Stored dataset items
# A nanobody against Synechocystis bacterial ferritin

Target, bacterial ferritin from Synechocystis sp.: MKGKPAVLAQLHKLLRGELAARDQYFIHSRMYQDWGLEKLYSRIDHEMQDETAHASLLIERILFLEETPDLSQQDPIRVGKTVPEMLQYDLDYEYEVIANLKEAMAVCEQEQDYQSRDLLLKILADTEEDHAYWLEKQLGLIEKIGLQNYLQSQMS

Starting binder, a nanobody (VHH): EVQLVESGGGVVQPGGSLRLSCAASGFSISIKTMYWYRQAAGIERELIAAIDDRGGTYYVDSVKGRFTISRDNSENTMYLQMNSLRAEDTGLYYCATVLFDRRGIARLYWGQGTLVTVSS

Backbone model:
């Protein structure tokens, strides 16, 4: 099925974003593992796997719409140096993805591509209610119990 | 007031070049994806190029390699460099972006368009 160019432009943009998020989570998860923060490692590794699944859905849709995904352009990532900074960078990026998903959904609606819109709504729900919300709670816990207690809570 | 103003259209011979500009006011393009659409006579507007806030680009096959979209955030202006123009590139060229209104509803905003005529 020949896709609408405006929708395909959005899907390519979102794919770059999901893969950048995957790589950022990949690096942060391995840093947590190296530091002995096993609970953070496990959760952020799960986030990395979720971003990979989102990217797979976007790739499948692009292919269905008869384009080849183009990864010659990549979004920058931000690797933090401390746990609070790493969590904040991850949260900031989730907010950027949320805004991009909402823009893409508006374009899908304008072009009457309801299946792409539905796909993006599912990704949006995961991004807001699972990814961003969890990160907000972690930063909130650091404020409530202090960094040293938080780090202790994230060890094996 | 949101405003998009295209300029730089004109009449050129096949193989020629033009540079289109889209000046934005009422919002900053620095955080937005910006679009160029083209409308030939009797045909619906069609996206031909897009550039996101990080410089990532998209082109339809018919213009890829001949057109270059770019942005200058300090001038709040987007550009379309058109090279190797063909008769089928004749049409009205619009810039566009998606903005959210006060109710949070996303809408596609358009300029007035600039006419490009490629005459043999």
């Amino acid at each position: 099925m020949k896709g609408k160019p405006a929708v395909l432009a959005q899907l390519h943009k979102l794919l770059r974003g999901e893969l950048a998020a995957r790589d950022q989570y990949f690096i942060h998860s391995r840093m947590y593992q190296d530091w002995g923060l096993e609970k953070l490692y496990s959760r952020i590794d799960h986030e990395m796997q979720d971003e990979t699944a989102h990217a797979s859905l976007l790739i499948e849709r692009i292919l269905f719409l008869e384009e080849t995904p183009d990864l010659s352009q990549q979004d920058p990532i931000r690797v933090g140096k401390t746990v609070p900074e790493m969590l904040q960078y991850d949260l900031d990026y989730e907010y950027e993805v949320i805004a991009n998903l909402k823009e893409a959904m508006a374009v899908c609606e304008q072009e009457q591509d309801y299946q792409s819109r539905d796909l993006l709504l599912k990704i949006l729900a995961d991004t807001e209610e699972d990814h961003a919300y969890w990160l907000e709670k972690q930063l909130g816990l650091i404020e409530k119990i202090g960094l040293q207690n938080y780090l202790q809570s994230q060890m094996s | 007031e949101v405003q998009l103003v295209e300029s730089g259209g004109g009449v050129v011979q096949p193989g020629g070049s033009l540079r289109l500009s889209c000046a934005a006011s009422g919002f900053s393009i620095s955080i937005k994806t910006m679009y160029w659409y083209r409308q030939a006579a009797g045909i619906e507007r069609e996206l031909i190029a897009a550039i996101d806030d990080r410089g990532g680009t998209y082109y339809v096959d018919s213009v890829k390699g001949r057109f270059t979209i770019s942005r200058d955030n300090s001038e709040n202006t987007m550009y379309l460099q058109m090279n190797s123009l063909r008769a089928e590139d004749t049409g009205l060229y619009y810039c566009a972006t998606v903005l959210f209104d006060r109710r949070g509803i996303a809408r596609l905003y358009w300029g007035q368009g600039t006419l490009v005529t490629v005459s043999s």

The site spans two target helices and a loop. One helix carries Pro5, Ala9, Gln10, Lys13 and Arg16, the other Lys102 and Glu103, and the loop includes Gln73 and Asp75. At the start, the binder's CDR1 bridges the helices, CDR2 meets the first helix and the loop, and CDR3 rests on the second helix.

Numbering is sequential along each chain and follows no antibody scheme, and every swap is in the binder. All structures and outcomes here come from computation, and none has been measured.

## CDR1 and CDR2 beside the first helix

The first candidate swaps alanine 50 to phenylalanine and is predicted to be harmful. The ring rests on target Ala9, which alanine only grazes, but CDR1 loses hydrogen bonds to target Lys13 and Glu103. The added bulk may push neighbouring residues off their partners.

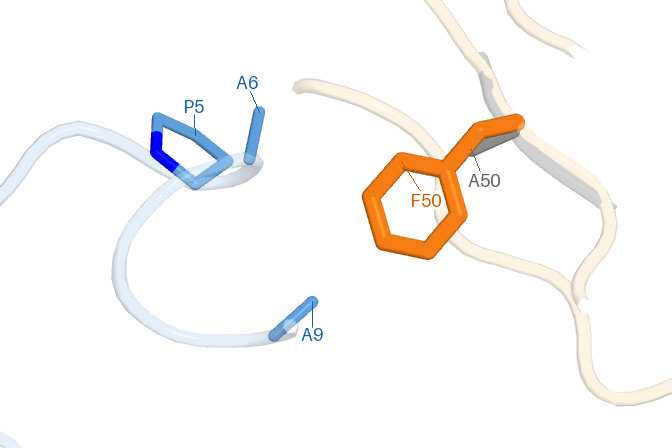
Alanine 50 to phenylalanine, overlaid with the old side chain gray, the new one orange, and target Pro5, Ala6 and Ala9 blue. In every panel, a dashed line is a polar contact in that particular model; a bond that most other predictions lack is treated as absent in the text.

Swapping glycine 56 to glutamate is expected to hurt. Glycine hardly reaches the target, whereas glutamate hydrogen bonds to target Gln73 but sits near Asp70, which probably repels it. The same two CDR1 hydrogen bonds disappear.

**Your objective:** Once the pictures are set aside, copy the remaining text of every entry exactly.

**Written answer:**
# A nanobody against Synechocystis bacterial ferritin

Target, bacterial ferritin from Synechocystis sp.: MKGKPAVLAQLHKLLRGELAARDQYFIHSRMYQDWGLEKLYSRIDHEMQDETAHASLLIERILFLEETPDLSQQDPIRVGKTVPEMLQYDLDYEYEVIANLKEAMAVCEQEQDYQSRDLLLKILADTEEDHAYWLEKQLGLIEKIGLQNYLQSQMS

Starting binder, a nanobody (VHH): EVQLVESGGGVVQPGGSLRLSCAASGFSISIKTMYWYRQAAGIERELIAAIDDRGGTYYVDSVKGRFTISRDNSENTMYLQMNSLRAEDTGLYYCATVLFDRRGIARLYWGQGTLVTVSS

Backbone model:
């Protein structure tokens, strides 16, 4: 099925974003593992796997719409140096993805591509209610119990 | 007031070049994806190029390699460099972006368009 160019432009943009998020989570998860923060490692590794699944859905849709995904352009990532900074960078990026998903959904609606819109709504729900919300709670816990207690809570 | 103003259209011979500009006011393009659409006579507007806030680009096959979209955030202006123009590139060229209104509803905003005529 020949896709609408405006929708395909959005899907390519979102794919770059999901893969950048995957790589950022990949690096942060391995840093947590190296530091002995096993609970953070496990959760952020799960986030990395979720971003990979989102990217797979976007790739499948692009292919269905008869384009080849183009990864010659990549979004920058931000690797933090401390746990609070790493969590904040991850949260900031989730907010950027949320805004991009909402823009893409508006374009899908304008072009009457309801299946792409539905796909993006599912990704949006995961991004807001699972990814961003969890990160907000972690930063909130650091404020409530202090960094040293938080780090202790994230060890094996 | 949101405003998009295209300029730089004109009449050129096949193989020629033009540079289109889209000046934005009422919002900053620095955080937005910006679009160029083209409308030939009797045909619906069609996206031909897009550039996101990080410089990532998209082109339809018919213009890829001949057109270059770019942005200058300090001038709040987007550009379309058109090279190797063909008769089928004749049409009205619009810039566009998606903005959210006060109710949070996303809408596609358009300029007035600039006419490009490629005459043999």
């Amino acid at each position: 099925m020949k896709g609408k160019p405006a929708v395909l432009a959005q899907l390519h943009k979102l794919l770059r974003g999901e893969l950048a998020a995957r790589d950022q989570y990949f690096i942060h998860s391995r840093m947590y593992q190296d530091w002995g923060l096993e609970k953070l490692y496990s959760r952020i590794d799960h986030e990395m796997q979720d971003e990979t699944a989102h990217a797979s859905l976007l790739i499948e849709r692009i292919l269905f719409l008869e384009e080849t995904p183009d990864l010659s352009q990549q979004d920058p990532i931000r690797v933090g140096k401390t746990v609070p900074e790493m969590l904040q960078y991850d949260l900031d990026y989730e907010y950027e993805v949320i805004a991009n998903l909402k823009e893409a959904m508006a374009v899908c609606e304008q072009e009457q591509d309801y299946q792409s819109r539905d796909l993006l709504l599912k990704i949006l729900a995961d991004t807001e209610e699972d990814h961003a919300y969890w990160l907000e709670k972690q930063l909130g816990l650091i404020e409530k119990i202090g960094l040293q207690n938080y780090l202790q809570s994230q060890m094996s | 007031e949101v405003q998009l103003v295209e300029s730089g259209g004109g009449v050129v011979q096949p193989g020629g070049s033009l540079r289109l500009s889209c000046a934005a006011s009422g919002f900053s393009i620095s955080i937005k994806t910006m679009y160029w659409y083209r409308q030939a006579a009797g045909i619906e507007r069609e996206l031909i190029a897009a550039i996101d806030d990080r410089g990532g680009t998209y082109y339809v096959d018919s213009v890829k390699g001949r057109f270059t979209i770019s942005r200058d955030n300090s001038e709040n202006t987007m550009y379309l460099q058109m090279n190797s123009l063909r008769a089928e590139d004749t049409g009205l060229y619009y810039c566009a972006t998606v903005l959210f209104d006060r109710r949070g509803i996303a809408r596609l905003y358009w300029g007035q368009g600039t006419l490009v005529t490629v005459s043999s």

The site spans two target helices and a loop. One helix carries Pro5, Ala9, Gln10, Lys13 and Arg16, the other Lys102 and Glu103, and the loop includes Gln73 and Asp75. At the start, the binder's CDR1 bridges the helices, CDR2 meets the first helix and the loop, and CDR3 rests on the second helix.

Numbering is sequential along each chain and follows no antibody scheme, and every swap is in the binder. All structures and outcomes here come from computation, and none has been measured.

## CDR1 and CDR2 beside the first helix

The first candidate swaps alanine 50 to phenylalanine and is predicted to be harmful. The ring rests on target Ala9, which alanine only grazes, but CDR1 loses hydrogen bonds to target Lys13 and Glu103. The added bulk may push neighbouring residues off their partners.

Alanine 50 to phenylalanine, overlaid with the old side chain gray, the new one orange, and target Pro5, Ala6 and Ala9 blue. In every panel, a dashed line is a polar contact in that particular model; a bond that most other predictions lack is treated as absent in the text.

Swapping glycine 56 to glutamate is expected to hurt. Glycine hardly reaches the target, whereas glutamate hydrogen bonds to target Gln73 but sits near Asp70, which probably repels it. The same two CDR1 hydrogen bonds disappear.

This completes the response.